Saturday, 15 October 2011

26. Nine Party Democracy

As Prof. Colin Copus argues in his excellent book Party Politics and Local Government, for better or for worse, political parties have come to dominate the landscape of local politics in the UK. Most of the time it is the national political parties that determine the processes, outcomes and (within legally defined limits) the structure of local decision making.  As a ruling group, parties, or a coalition of parties can decide the number, role and size of council committees and other associated bodies.

But what if we turn this on its head and instead design a system that explicitly determines the shape of local political parties?  I had this thought when reflecting on something Jean Jaques Rousseau said. Rousseau didn’t like political parties -  he thought that they interfered with a communities ability to identify the general will of the people.  This is what he says in the social contract (Book II, chapter 3):

If, when the people, being furnished with adequate information, held its deliberations, the citizens had no communication one with another, the grand total of the small differences would always give the general will, and the decision would always be good. But when factions arise, and partial associations are formed at the expense of the great association, the will of each of these associations becomes general in relation to its members, while it remains particular in relation to the State: it may then be said that there are no longer as many votes as there are men, but only as many as there are associations. The differences become less numerous and give a less general result. Lastly, when one of these associations is so great as to prevail over all the rest, the result is no longer a sum of small differences, but a single difference; in this case there is no longer a general will, and the opinion which prevails is purely particular.

It is therefore essential, if the general will is to be able to express itself, that there should be no partial society within the State, and that each citizen should think only his own thoughts: which was indeed the sublime and unique system established by the great Lycurgus. But if there are partial societies, it is best to have as many as possible and to prevent them from being unequal, as was done by Solon, Numa and Servius. These precautions are the only ones that can guarantee that the general will shall be always enlightened, and that the people shall in no way deceive itself.

The interesting point here is that, for Rousseau, if there are partial societies, e.g. parties, ‘it is best to have as many as possible and to prevent them from being unequal’.  OK, Rousseau is talking about all citizens rather than a representative assembly but it started me thinking about what a council decision making structure, designed around this principle might look like.  This is what I came up with.

The Nine Party System

The rules for this system are as follows:

First, every council will have exactly nine parties of equal size.  The size of these parties will be proportional to the size of the council but the number of councillors would need to be divisible by nine.  So, for example, a council with 64 councillors would have 63 under this system, seven councillors in each party.  The minimum size of a council would have to be 27 councillors for the system to work.

Second, elections would be for parties not individuals.  Voters would have a list of the available parties on their ballot papers and, depending on the preferred voting method would select one or more.  Of course information about the membership of each party would be made available.
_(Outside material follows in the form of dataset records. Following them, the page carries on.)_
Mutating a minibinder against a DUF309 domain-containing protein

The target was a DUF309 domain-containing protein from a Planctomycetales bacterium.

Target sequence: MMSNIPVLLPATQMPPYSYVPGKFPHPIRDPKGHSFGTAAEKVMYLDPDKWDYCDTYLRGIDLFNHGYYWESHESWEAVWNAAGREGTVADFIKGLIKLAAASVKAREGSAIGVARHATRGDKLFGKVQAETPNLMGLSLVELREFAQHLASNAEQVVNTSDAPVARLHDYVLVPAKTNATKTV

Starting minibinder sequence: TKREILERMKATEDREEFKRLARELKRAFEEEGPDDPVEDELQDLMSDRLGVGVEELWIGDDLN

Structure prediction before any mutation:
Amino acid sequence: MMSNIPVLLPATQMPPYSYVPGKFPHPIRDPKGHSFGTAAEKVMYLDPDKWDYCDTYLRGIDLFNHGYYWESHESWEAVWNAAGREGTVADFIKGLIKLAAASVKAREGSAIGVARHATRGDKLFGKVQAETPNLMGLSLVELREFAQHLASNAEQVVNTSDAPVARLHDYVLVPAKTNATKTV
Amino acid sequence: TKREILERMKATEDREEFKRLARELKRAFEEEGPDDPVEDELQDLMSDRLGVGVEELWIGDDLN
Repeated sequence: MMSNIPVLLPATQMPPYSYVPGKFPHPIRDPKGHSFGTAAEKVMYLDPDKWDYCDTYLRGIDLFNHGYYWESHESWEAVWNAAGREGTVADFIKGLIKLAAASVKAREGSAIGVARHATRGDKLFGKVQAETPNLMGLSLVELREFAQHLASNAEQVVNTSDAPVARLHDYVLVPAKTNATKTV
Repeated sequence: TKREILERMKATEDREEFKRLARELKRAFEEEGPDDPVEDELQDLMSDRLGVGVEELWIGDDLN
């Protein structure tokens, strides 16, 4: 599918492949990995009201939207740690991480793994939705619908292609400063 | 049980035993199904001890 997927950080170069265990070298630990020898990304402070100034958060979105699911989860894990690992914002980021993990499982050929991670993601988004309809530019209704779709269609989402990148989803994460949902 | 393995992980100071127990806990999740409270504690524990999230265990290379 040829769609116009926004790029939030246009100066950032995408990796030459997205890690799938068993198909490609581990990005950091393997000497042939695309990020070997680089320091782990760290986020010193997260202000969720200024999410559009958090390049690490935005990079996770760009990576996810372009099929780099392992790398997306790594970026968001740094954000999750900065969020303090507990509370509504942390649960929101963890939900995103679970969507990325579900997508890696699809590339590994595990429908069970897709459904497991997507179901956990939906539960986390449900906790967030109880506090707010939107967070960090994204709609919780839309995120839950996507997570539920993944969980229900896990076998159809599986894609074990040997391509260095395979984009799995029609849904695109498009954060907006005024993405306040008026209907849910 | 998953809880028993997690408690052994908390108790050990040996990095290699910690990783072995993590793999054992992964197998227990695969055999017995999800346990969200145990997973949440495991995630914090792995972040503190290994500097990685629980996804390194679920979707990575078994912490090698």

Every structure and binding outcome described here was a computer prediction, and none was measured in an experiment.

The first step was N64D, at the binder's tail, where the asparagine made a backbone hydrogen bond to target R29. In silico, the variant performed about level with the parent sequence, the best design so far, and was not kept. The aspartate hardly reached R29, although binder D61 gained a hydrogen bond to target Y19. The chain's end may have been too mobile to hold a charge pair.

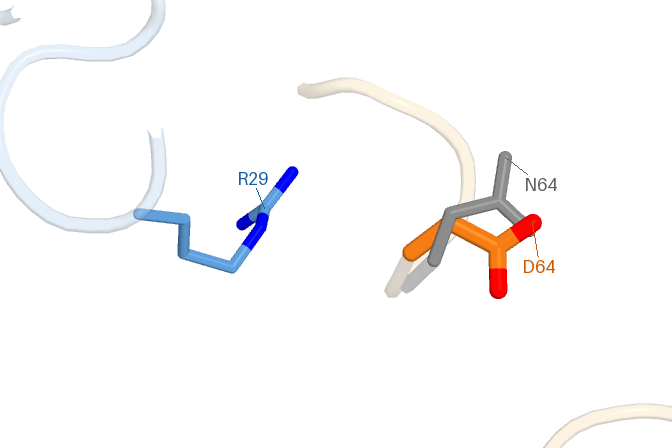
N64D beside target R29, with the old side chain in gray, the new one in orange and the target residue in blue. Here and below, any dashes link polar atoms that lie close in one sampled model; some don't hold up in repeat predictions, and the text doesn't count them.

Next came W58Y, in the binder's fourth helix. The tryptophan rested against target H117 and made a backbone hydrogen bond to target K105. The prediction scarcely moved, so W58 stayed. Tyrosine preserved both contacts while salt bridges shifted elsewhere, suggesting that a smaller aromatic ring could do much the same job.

Third, every committee of council, including the executive, would have nine members with one place allocated for each party who can nominate any of their members to that place.  Chairs and vice chairs would be decided by each individual body at their first meeting.  As places are for parties rather than people then if someone cannot attend, someone else from their party simply attends in their place.
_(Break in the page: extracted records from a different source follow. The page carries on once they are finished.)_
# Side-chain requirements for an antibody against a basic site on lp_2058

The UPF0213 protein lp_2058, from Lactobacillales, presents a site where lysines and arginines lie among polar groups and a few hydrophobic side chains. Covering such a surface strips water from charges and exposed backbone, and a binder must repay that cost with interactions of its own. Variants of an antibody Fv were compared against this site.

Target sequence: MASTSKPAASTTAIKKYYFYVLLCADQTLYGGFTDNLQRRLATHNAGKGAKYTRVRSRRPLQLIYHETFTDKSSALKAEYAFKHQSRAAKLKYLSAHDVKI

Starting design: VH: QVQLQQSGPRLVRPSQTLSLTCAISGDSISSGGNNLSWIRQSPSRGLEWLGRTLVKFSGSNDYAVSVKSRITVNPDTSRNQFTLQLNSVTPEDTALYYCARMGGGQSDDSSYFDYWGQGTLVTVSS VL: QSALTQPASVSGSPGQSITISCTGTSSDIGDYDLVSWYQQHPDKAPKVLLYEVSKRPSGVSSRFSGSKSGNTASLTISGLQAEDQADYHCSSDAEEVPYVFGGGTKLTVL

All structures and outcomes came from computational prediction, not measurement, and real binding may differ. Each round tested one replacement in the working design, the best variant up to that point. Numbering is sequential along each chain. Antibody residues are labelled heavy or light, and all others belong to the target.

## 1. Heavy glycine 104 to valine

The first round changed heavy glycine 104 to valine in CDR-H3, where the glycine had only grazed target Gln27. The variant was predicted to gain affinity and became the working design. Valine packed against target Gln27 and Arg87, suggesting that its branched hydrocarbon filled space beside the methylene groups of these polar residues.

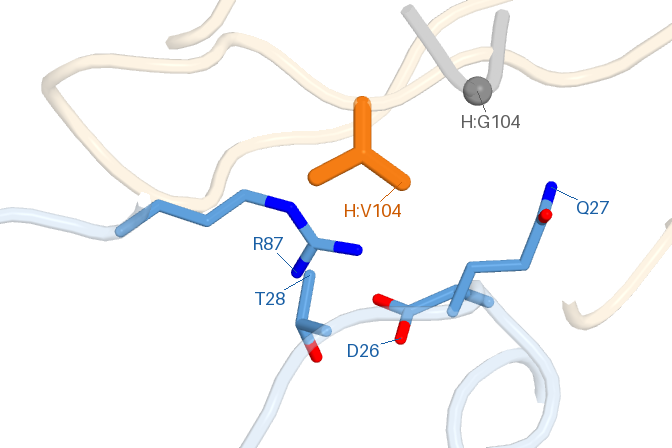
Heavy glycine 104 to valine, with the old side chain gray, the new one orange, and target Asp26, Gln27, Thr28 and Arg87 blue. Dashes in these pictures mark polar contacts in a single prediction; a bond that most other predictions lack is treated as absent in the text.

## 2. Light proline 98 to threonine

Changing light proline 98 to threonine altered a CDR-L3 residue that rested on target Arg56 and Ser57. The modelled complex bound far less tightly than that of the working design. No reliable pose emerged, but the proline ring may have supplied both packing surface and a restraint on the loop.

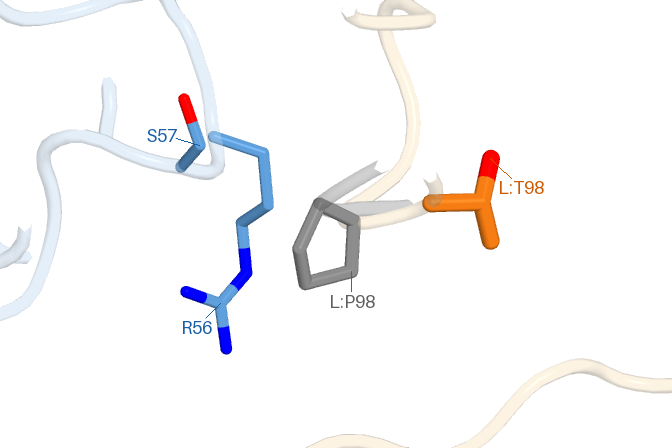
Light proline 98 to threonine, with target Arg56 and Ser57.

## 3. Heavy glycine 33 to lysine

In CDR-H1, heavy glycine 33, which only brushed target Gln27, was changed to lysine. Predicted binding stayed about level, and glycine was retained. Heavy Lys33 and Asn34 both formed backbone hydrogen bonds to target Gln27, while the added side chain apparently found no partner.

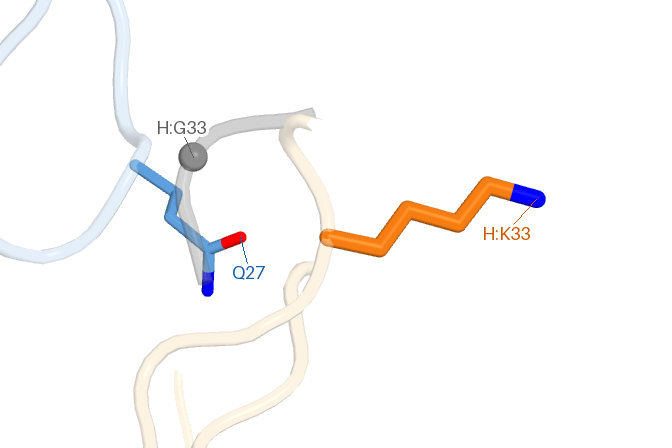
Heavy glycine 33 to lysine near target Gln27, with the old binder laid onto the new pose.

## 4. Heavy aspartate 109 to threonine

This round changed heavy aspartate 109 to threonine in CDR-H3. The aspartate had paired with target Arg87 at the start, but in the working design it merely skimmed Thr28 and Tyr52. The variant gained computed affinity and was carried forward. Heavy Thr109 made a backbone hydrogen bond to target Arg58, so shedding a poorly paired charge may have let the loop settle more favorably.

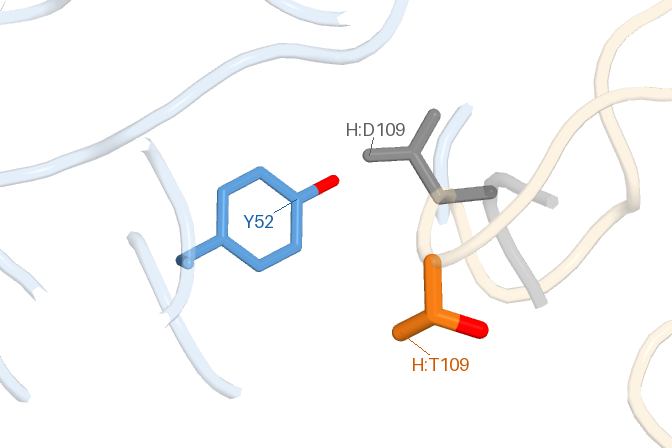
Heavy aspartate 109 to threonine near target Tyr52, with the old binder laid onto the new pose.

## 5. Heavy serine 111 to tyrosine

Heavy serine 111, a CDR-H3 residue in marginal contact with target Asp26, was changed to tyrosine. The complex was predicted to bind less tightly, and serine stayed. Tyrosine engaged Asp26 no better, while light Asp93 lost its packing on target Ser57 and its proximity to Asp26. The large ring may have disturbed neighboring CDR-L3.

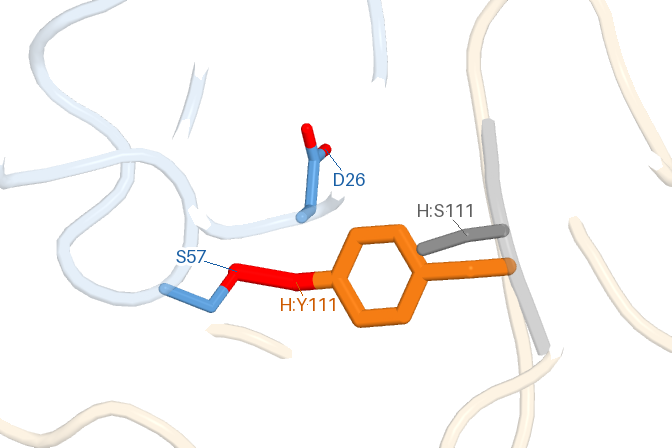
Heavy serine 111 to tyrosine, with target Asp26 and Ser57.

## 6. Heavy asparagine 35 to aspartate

Fourth, the requirements for forming and running a party will be established in law and carefully monitored.  Ideally funding should be provided and access to publicity regulated so that each party has a chance to operate on a level playing field.

Fifth, the number, type and functions of committees would be determined by the first full meeting of each council.  This meeting will also elect a chair.
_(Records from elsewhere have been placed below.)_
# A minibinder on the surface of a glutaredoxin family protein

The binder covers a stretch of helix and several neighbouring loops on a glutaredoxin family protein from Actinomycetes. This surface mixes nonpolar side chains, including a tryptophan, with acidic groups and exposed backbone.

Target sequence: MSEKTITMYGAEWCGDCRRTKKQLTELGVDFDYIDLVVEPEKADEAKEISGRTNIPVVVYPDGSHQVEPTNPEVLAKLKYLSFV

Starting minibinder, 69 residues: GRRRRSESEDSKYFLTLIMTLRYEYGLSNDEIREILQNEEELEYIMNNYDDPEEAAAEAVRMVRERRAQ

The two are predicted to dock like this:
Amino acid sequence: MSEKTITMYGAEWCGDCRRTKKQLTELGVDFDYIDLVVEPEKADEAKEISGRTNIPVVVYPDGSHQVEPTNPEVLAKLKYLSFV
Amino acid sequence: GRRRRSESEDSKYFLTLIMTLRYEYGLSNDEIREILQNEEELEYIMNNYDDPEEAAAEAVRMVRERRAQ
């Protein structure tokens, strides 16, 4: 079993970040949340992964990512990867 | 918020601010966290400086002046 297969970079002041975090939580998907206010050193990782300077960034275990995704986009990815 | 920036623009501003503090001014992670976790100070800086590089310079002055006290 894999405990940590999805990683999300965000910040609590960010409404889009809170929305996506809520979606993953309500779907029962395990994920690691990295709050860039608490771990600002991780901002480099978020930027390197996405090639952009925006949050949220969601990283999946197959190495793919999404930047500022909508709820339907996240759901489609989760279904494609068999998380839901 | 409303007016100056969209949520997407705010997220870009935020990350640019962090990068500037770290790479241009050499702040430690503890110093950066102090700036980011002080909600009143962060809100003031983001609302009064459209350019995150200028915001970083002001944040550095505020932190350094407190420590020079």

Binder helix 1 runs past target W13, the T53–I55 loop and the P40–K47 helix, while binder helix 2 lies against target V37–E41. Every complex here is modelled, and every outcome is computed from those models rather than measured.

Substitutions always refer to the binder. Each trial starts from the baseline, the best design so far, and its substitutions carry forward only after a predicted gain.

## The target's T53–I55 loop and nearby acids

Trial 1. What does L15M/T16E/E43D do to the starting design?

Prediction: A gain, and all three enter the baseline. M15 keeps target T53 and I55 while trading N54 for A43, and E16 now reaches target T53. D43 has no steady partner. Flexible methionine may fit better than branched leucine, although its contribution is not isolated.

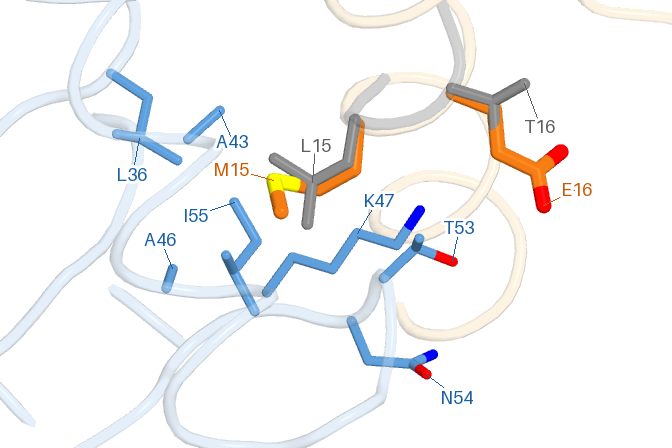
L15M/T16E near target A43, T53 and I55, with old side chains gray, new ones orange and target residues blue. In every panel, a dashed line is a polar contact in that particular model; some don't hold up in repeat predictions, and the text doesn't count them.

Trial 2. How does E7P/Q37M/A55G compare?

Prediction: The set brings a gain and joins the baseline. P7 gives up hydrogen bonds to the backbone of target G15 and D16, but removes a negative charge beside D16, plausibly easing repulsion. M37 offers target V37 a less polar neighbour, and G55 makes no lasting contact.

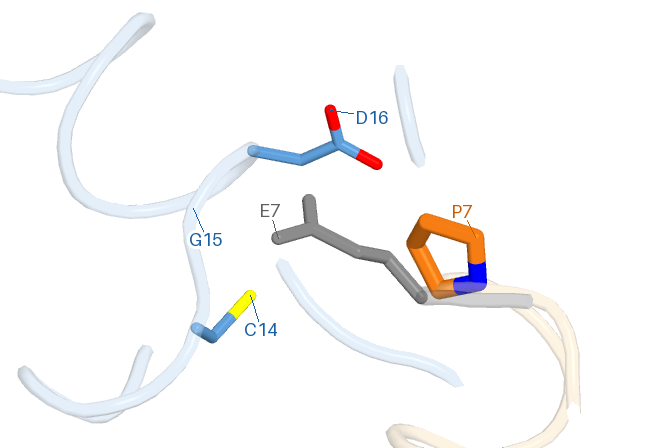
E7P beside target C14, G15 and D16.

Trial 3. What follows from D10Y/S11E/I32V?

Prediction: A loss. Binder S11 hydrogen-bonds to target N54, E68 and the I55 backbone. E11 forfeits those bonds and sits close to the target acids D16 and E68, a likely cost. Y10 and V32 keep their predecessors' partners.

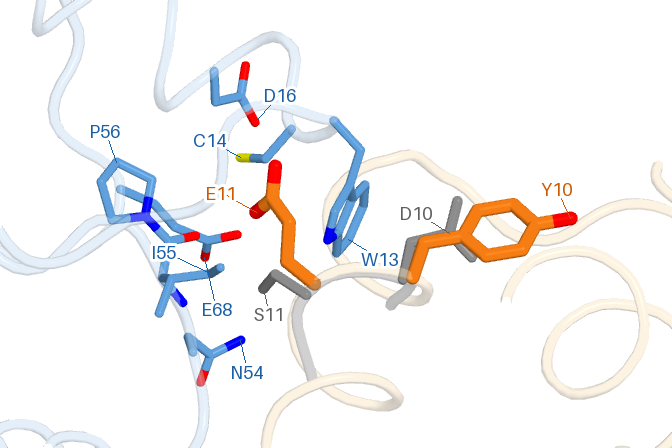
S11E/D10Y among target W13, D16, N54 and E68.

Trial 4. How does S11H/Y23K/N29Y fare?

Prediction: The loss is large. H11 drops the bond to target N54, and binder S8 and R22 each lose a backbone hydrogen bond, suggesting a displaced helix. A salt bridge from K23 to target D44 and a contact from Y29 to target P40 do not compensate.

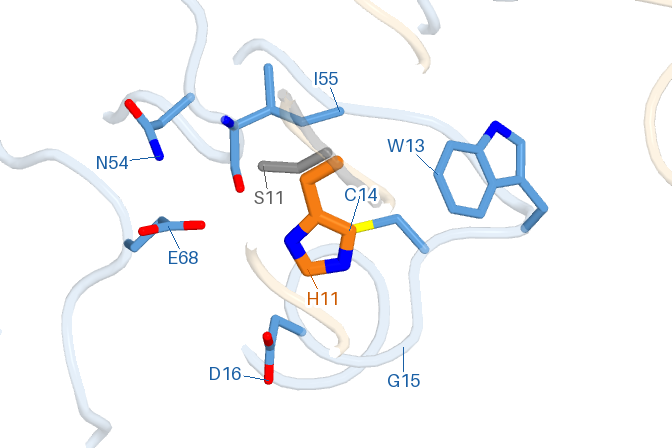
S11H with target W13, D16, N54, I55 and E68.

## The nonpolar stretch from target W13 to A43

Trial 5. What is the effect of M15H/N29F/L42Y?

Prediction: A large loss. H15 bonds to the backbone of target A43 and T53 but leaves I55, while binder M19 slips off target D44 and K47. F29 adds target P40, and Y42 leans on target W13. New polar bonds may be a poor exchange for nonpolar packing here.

Here are some of the benefits of this system, from a rousseauian perspective at any rate;
  • National political parties could not dominate.  They could stand as a single party in elections but, as they could only stand one party they could never have more than one ninth of the councillors;
  • Single parties could not dominate.  Every party in this system would have an equal chance to participate in decision making - there would be no more ruling groups;
  • A wider variety of opinions would be represented, more space would be created for local concerns to be raised;
  • It would be much easier for organised groups of citizens to access the decision making process by forming a party
  • Politics would be more fluid as it would be much easier for parties to form and dissolve. 
Why Nine?

Actually nine may be something of an arbitrary number.  Seven or even eleven might do as well.  There doesn't seem to be an optimum size for a council committee although for any group five seems to be the minimum worthwhile size and as groups get larger the law of diminishing returns probably kicks in.   An odd number seems helpful simply as it avoids needing the chair to have a casting vote on split decisions. 



Steve Milton said...

So extreme parties would have equal representation even though no one votes for them. Am I missing the point? I like the Swiss model where the executive has to accommodate the top three or four parties with seats in proportion to share of vote. They also rotate the leadership each year - which removes the excessive influence of the PM. Enjoy reading this blog Dave, really interesting stuff. Thank you.

Dave Mckenna said...

I would expect the mass parties we know at the moment to splinter into many smaller ones thus filling many niches in the 'mainstream' and plenty of competiton for the more extreme parties. I guess Rousseau would say that the less factionalised an assembly the more we will see the general will come through - that's the theory anyway!